The old man was right about him never getting rich. "We have decided to stay here. This is our home."
He saw the doctor raise an eyebrow: no doubt he had run across spacemen who dreamed that convincingly of women many times before. It was difficult when they awoke. Paul had seen a guy in a cage once that had had that happen to him. Very disconcerting, unbearable in fact, when you woke up after a year or two of love and affection and couldn't find her again.
The leader and the doctor made a triangle of glances between each other and the gun, but Paul forestalled any ideas with a backward step, coupled with a deft extraction of what men do not like to look in the muzzle of.
The leader opened his hands. "Get him some books." He smiled rather gently at Paul. "Will you have children?"
"A lot of them, I hope." He wondered if he should take the man to see her tracks, but it was a windy day.

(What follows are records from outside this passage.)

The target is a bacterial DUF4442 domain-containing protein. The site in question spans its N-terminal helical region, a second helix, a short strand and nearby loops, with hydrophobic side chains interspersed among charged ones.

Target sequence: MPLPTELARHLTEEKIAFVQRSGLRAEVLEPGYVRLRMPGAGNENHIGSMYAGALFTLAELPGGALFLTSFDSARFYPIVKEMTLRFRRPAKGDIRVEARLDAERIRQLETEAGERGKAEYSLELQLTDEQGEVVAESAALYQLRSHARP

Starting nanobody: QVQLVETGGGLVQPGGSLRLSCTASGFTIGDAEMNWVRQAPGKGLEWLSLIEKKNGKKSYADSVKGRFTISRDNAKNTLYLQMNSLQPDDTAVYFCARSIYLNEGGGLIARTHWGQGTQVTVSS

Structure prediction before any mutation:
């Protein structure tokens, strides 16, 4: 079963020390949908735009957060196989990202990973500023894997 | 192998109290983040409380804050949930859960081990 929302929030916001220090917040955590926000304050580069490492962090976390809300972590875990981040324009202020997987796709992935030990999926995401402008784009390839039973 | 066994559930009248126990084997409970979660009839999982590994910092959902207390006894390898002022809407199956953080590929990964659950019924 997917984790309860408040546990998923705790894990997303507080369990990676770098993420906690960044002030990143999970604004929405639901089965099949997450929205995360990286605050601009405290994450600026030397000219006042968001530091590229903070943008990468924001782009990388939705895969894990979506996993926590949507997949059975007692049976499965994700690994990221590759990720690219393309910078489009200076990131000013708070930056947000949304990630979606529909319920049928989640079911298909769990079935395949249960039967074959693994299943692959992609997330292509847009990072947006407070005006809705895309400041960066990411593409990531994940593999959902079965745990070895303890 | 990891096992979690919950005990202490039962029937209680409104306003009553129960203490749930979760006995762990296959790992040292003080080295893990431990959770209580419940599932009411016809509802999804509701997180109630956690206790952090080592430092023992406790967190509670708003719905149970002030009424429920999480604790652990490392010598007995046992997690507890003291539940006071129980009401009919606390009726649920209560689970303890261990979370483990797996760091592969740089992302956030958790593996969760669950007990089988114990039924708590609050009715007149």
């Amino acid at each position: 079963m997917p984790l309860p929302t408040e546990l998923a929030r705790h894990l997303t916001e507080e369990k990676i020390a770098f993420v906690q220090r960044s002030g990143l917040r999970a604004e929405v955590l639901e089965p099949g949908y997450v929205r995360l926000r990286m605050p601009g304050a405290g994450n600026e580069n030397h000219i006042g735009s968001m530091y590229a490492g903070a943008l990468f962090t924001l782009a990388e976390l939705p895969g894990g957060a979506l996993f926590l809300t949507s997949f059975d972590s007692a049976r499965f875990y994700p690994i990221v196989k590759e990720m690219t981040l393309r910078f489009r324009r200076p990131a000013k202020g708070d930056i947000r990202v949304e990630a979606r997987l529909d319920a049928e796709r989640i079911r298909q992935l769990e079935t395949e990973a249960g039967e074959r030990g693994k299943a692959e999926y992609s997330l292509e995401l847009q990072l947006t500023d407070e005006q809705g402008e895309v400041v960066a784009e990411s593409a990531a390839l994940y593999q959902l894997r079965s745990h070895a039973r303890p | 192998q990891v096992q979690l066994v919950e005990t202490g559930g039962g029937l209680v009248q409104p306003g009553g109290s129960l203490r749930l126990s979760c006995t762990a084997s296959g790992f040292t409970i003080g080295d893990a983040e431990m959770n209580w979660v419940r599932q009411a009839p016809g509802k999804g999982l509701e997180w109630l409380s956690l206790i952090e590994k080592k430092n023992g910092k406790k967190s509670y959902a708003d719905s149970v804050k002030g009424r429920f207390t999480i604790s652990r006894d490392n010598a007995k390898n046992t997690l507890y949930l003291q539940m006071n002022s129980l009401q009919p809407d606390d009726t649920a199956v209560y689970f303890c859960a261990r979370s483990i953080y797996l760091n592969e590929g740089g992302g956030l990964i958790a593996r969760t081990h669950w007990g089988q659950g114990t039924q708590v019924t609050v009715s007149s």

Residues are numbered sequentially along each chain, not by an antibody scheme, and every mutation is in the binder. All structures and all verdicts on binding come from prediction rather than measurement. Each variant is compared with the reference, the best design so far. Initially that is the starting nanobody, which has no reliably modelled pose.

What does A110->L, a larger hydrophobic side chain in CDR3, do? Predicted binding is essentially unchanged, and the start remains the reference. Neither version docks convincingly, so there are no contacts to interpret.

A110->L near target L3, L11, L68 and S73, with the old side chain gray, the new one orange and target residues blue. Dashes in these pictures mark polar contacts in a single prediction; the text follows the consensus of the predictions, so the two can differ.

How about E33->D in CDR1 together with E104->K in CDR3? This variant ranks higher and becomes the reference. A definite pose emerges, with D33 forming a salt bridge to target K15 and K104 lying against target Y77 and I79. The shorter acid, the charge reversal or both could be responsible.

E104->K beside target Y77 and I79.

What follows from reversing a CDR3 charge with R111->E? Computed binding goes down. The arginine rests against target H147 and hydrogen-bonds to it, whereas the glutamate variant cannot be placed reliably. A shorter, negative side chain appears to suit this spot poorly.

They might not find any and the men might take him off guard. He had no intention of calling her down; he was afraid to, somehow.

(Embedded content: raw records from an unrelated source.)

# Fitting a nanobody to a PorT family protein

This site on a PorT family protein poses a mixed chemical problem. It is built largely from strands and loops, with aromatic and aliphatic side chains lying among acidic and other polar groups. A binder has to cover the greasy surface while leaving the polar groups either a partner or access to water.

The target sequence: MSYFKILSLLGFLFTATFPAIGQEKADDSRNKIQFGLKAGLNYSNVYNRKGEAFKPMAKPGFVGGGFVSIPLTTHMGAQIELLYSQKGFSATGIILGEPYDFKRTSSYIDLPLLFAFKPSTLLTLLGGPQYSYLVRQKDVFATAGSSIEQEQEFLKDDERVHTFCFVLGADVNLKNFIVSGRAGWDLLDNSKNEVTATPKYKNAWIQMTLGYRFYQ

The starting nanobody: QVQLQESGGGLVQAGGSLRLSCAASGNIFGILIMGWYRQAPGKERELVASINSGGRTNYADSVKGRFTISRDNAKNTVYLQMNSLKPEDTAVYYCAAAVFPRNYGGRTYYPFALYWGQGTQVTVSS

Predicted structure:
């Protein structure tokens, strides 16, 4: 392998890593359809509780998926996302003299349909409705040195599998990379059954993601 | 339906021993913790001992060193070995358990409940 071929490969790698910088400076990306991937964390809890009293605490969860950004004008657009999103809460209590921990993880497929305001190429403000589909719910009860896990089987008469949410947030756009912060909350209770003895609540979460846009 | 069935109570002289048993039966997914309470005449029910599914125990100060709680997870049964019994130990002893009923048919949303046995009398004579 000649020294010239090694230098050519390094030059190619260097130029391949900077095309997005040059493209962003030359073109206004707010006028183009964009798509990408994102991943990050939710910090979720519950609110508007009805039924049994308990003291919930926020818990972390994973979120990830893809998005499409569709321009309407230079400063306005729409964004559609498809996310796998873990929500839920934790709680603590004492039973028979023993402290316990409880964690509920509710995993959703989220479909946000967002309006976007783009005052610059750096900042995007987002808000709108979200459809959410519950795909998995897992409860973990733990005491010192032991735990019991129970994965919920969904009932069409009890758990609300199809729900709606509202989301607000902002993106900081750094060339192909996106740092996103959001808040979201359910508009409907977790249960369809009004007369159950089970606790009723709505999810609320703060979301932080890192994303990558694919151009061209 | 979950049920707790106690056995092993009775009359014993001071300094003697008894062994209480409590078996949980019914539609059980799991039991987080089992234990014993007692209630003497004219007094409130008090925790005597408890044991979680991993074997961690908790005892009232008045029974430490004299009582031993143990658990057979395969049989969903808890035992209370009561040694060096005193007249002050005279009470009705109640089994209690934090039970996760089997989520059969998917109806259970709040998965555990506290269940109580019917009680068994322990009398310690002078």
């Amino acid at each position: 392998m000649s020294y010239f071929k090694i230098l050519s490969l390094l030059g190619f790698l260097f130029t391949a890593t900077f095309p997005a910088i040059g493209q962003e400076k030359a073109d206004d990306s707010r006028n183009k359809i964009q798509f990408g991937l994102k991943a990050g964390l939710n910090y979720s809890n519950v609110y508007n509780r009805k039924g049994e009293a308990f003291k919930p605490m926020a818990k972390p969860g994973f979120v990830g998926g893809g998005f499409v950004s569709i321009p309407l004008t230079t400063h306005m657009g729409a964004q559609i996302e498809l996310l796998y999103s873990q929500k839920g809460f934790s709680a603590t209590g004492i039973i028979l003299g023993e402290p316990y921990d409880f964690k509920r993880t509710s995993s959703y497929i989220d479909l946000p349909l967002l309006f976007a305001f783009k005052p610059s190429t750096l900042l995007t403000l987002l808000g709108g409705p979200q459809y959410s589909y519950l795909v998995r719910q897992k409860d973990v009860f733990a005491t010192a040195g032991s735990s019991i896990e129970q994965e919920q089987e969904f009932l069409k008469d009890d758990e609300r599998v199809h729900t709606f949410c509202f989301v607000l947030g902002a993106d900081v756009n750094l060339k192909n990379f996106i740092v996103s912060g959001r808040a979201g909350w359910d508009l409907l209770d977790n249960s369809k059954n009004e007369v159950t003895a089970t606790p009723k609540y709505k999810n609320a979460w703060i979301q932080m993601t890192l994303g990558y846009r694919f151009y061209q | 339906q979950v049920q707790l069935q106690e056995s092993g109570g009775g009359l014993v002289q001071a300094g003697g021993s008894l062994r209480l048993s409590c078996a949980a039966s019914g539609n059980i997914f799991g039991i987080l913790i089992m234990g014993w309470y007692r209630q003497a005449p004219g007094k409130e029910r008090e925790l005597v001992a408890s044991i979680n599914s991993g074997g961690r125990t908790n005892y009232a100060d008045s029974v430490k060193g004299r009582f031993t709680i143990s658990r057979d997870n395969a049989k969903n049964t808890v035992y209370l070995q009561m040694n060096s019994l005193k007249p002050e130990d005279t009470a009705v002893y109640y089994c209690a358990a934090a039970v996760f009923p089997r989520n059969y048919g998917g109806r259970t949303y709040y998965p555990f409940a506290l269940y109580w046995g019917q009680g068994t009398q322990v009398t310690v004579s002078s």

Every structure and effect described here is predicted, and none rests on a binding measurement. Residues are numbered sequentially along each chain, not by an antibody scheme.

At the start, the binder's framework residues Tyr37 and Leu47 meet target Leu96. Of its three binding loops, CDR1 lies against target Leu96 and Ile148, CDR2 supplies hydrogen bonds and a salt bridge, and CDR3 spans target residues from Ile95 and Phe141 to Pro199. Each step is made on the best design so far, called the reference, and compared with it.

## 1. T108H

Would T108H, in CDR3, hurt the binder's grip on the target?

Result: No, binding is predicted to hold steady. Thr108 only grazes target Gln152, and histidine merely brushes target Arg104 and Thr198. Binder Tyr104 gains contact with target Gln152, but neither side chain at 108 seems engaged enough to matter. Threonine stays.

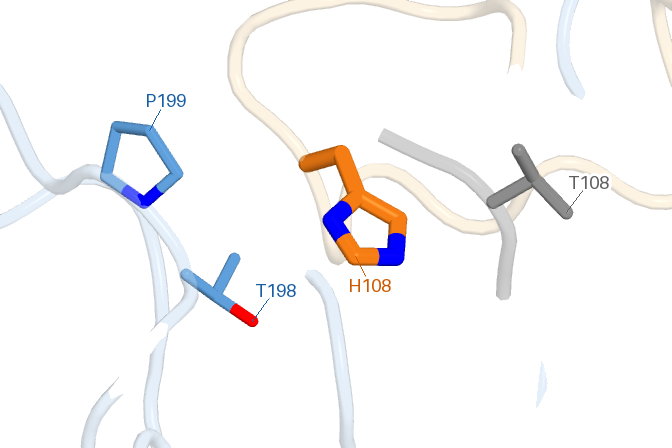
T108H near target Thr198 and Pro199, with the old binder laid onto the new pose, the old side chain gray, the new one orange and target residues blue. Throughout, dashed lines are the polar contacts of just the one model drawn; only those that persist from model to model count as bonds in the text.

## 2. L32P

The doctor set down a double armload of books. On top, with a crooked smile he laid a thick treatise: WELTY'S CARE OF THE EXPECTANT MOTHER-AND CHILD CARE—ONE VOLUME EDITION.

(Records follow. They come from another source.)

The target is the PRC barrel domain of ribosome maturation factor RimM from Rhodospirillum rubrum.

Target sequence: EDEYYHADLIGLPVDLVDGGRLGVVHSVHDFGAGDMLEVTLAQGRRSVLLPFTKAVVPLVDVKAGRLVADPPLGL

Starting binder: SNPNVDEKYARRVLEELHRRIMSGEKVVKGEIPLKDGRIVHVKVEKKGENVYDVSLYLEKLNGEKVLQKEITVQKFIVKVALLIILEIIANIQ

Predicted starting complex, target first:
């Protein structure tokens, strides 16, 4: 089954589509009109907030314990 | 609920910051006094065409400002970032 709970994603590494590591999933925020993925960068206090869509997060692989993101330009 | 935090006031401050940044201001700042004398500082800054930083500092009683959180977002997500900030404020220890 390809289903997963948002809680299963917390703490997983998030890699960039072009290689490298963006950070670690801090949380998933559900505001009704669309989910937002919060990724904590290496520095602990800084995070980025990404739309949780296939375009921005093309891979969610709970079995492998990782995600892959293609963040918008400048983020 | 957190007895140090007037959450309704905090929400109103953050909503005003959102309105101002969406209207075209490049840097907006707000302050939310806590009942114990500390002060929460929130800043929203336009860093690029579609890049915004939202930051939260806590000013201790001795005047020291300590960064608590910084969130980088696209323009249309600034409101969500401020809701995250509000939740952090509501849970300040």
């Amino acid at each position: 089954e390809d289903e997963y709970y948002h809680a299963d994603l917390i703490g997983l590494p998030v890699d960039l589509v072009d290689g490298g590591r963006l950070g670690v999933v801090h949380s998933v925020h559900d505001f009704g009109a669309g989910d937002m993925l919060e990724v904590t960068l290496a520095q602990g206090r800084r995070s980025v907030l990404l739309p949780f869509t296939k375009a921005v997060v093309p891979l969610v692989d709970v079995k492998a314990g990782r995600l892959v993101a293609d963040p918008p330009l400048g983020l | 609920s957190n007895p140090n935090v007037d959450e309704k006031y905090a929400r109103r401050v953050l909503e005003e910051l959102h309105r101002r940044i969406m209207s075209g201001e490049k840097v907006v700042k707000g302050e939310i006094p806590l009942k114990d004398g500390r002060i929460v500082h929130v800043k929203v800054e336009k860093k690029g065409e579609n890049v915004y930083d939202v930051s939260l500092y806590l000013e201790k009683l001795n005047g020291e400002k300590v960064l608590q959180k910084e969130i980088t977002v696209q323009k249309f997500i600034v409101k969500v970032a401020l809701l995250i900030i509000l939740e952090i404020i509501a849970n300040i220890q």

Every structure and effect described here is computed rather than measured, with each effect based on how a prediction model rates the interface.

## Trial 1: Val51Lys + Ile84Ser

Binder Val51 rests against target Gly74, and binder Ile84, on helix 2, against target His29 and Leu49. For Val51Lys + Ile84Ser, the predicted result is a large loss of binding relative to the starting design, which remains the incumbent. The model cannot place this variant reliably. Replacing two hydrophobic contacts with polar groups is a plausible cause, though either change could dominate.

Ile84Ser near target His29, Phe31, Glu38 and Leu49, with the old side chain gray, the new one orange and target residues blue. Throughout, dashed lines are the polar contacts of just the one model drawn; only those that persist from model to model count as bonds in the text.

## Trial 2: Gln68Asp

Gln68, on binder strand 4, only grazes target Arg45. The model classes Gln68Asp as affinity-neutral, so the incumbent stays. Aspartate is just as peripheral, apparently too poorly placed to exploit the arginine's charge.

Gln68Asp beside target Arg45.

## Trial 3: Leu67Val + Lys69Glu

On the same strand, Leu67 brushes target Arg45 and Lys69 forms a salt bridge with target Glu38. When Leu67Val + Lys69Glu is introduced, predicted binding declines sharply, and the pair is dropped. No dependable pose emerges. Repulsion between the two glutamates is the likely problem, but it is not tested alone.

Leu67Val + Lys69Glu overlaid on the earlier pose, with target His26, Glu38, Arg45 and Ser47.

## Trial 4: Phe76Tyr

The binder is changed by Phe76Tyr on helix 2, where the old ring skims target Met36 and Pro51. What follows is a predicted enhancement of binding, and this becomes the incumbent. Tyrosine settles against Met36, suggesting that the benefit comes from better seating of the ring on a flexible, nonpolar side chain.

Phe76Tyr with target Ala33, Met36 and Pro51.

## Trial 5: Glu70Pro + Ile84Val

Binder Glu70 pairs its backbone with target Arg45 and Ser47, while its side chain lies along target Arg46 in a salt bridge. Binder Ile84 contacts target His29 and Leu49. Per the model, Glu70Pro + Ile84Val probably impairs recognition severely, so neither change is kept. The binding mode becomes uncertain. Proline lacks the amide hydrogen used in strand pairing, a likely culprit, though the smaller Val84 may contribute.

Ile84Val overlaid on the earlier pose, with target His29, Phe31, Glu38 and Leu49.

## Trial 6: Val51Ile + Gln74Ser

But he began telling Paul about Earth, the great railyachts and gay cities, the chic girls and cool drinks, plumbing, radiant heat, libraries, dancing, Feelies, Tellies, everyone lived well since the thirty-hour work week.
"Then what are you people pioneering around for?" retorted Paul.
When that last manmade sun was lost in the sky and the loud sound was the blowing of the leaves, Paul limped back up the hill, whistling. But she did not come. And he did not find her or her tracks.
The leaves fluttered with amazement, flew up in familiar patterns that frightfully burst. The hill surged red as the sun found the horizon. Down through the alien treetops, across the leaf-shrouded peaches, its bent rays javelinned the mouse on the trunk of the tree. Chittering, it vanished.